26 Nisan 2004’te AB Genel İşler ve Dış İlişkiler Konseyi, KKTC’ye uygulanan ekonomik ambargonun ve izolasyonların kalkması için gerekli önlemlerin alınmasına karar verdi.
Üstelik alınan kararda KKTC’ye 259 milyon Avro’luk yardım yapılması da öngörülmüştü.
Ekonomik tüzük Kıbrıs Rus Kesimi’nin karşı çıkması ve AB’ye baskı yapması sonucu yürürlüğe girmedi.
***
Dönemin BM Genel Sekreteri Kofi Annan, 28 Mayıs 2004 yılında “iyi niyet misyonu”na ilişkin hazırladığı raporda şöyle diyordu:
“KKTC’ye karşı etnik baskı uygulamak ya da dünyadan tecrit etmek için geçerli nedenler bulunmamaktadır. Bu nedenle Güvenlik Konseyi’nin KKTC’nin ekonomik kalkınmasını önleyecek uygulamaların kaldırılmasına katkıda bulunması gereklidir.”
Kofi Annan’ın bu çağrısı neden önemsenmedi?
Bu sözler Denktaş’tan sonra ikinci Cumhurbaşkan Mehmet Ali Talat’a da verilmişti ama gerçekleşmedi.

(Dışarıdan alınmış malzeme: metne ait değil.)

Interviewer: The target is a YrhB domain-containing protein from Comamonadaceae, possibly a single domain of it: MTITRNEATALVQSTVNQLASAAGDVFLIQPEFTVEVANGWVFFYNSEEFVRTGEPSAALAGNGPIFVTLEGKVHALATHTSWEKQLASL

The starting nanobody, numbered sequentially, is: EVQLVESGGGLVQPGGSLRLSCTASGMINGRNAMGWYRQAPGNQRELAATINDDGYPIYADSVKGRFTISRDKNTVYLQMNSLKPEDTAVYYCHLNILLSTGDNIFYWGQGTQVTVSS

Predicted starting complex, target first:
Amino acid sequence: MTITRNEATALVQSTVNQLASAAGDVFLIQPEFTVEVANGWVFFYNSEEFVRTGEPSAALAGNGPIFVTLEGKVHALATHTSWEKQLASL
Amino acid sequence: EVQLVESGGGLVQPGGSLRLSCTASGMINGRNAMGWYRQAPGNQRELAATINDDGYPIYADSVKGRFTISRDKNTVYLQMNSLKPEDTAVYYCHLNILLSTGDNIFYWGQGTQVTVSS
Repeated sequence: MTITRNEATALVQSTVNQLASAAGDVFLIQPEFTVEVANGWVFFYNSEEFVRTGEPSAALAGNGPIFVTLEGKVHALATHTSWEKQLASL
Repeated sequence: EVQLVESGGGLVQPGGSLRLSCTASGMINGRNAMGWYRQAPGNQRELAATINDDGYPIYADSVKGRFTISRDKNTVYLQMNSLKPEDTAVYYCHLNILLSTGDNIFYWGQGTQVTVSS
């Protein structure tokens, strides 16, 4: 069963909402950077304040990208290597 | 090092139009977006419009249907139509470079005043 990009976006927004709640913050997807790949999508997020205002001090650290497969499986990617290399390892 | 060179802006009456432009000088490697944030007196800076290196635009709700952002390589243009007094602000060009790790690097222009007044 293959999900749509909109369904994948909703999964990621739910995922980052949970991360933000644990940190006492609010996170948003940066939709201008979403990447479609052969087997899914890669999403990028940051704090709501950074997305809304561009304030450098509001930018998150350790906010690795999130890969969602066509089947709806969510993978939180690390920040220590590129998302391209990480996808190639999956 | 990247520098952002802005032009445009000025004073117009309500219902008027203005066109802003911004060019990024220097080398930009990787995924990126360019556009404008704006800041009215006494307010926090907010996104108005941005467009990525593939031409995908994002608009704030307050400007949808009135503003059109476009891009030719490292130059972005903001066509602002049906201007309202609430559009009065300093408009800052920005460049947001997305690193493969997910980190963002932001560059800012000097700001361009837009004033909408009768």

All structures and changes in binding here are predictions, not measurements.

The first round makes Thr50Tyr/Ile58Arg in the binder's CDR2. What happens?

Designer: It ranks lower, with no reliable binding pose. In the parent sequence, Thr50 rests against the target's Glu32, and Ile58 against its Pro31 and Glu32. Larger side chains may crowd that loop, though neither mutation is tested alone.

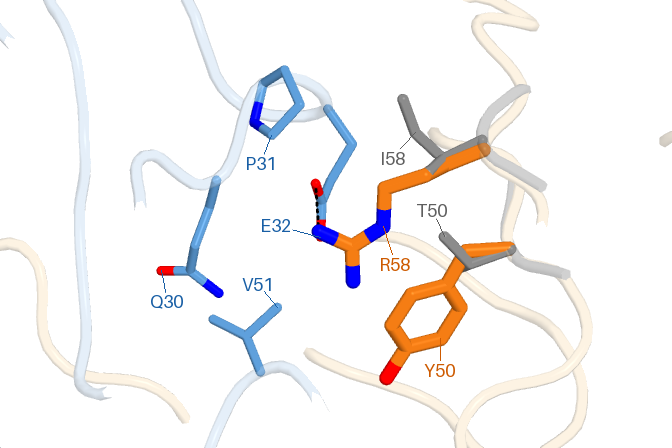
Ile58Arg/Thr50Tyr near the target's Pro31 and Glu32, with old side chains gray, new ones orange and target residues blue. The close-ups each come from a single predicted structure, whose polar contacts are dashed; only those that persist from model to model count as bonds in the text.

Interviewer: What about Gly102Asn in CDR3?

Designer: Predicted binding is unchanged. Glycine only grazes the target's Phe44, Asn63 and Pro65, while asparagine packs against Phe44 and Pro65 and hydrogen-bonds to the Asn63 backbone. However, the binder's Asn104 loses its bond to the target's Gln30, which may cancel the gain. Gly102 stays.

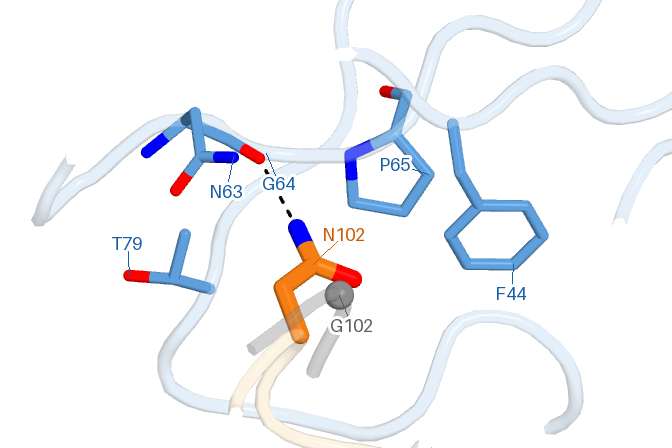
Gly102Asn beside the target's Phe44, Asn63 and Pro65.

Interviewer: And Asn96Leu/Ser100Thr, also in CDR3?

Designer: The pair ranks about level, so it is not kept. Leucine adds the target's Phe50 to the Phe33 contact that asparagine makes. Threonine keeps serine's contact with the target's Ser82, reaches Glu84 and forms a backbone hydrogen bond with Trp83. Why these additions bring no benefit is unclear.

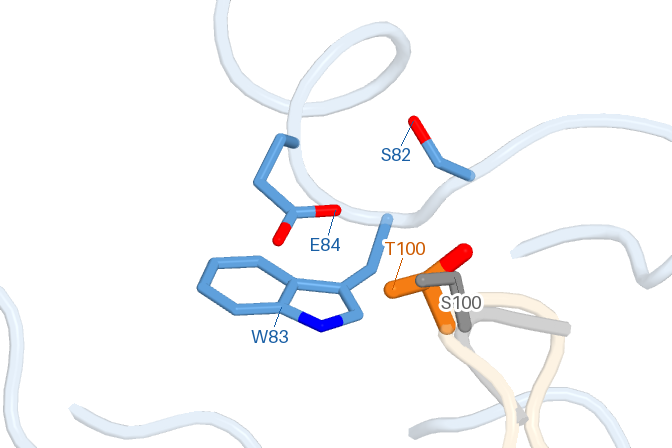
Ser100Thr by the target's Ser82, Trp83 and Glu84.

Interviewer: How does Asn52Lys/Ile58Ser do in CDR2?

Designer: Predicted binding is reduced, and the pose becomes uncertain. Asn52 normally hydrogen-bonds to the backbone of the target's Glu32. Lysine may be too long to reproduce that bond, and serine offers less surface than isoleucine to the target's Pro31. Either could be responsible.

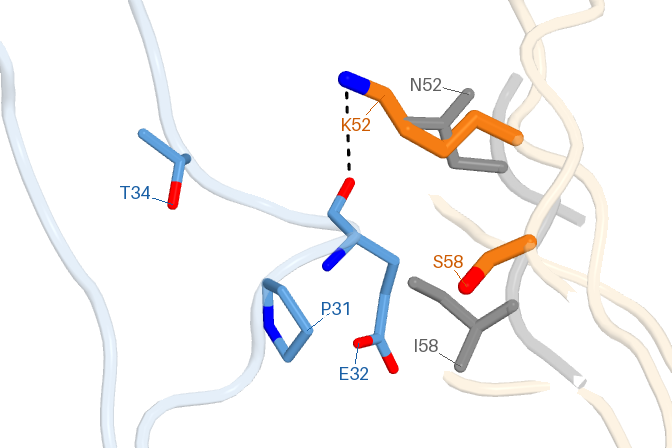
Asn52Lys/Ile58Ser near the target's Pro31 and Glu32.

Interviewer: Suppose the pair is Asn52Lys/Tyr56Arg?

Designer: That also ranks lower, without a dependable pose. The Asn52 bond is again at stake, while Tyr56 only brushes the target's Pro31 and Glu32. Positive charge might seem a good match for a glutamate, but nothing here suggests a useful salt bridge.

Kıbrıs Türklerinin temel hak ve özgürlükleri tecrit edilirken bir ülkenin ekonomik, sosyal, kültürel, sportif, ticari hakları da tecrit ediliyordu.
Emperyalizm buydu işte…
Var olan gerçekleri görmemek, kendi çıkarlarına kullanmak… BM Genel Sekreteri Annan’ın hazırladığı raporu görmemek…
***
Siz bu yazımı okuduğunuz saatlerde ben KKTC’de olacağım…
KKTC Cumhurbaşkanı Dr. Derviş Eroğlu’nun desteğinde Lefke Avrupa Üniversitesi ve Çanakkale 18 Mart Üniversitesi’nin ortaklaşa düzenlediği “Uluslararası İzolasyonlar Toplantısı”nı izleyeceğim.

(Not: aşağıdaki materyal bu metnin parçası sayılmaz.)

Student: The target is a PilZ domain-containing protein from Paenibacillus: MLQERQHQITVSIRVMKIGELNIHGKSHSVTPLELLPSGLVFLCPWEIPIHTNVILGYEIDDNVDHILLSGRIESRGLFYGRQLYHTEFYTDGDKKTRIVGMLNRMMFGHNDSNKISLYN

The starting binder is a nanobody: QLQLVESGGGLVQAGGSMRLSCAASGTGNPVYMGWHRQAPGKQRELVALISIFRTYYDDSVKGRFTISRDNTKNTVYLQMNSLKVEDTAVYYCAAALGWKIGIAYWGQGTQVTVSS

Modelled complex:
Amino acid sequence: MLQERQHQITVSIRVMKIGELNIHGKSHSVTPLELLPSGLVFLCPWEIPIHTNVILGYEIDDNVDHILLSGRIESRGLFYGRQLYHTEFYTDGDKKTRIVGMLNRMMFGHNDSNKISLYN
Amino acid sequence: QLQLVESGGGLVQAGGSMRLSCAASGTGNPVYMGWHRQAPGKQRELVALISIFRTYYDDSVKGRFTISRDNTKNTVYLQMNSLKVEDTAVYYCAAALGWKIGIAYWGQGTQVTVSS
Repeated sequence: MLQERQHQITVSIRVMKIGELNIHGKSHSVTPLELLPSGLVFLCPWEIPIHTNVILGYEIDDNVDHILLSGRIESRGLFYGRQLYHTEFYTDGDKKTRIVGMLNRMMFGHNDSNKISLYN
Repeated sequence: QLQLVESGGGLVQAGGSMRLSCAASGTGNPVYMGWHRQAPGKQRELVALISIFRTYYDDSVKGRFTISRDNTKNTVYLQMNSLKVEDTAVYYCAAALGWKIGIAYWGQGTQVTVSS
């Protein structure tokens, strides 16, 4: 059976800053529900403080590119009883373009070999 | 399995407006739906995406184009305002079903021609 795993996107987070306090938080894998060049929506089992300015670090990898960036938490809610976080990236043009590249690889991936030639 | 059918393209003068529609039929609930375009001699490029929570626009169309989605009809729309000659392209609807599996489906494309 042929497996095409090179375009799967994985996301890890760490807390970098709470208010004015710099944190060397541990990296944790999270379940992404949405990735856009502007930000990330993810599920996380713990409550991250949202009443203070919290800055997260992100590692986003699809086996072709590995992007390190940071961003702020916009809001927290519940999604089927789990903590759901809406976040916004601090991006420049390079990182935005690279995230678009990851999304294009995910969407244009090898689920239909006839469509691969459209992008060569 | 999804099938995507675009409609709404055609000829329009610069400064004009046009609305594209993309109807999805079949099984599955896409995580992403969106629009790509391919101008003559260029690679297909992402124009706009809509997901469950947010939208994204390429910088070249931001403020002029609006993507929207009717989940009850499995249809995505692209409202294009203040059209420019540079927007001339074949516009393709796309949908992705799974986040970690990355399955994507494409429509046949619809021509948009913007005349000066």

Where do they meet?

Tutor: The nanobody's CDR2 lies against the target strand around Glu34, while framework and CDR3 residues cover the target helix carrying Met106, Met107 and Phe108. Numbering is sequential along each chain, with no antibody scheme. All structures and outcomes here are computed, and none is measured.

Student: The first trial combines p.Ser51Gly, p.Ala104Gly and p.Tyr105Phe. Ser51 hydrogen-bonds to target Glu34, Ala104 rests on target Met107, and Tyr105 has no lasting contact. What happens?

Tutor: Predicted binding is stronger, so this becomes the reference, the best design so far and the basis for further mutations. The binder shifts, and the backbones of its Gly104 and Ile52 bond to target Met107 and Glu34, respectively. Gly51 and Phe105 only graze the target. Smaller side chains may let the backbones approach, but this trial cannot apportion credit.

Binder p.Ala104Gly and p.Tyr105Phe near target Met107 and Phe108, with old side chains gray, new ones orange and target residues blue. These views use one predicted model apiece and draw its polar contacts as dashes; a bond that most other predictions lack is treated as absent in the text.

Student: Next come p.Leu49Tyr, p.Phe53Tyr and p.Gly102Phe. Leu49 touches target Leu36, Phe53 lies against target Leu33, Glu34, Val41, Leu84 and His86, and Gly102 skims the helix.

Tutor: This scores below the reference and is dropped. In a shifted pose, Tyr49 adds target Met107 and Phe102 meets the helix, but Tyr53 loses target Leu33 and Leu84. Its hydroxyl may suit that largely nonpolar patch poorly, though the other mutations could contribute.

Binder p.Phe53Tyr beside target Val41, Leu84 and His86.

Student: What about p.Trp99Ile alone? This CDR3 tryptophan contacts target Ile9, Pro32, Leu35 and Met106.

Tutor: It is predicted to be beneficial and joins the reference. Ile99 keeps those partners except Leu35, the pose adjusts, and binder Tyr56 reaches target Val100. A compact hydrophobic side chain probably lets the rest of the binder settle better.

Toplantıya Türkiye, Rusya, İtalya, Japonya ve Azerbaycan’dan bilim insanları, siyasi liderler katılacak.
KKTC’ye ambargonun hem ekonomik, hem siyasal, hem hukuksal, hem sportif, hem de insani boyutu tartışılacak.
Elbet burada bir önemli noktayı eklemem gerekiyor…
Ve bir soru:
“Acaba bugün kaç KKTC yurttaşı AB üyesi Rum Kesimi’nin pasaportunu taşıyor?”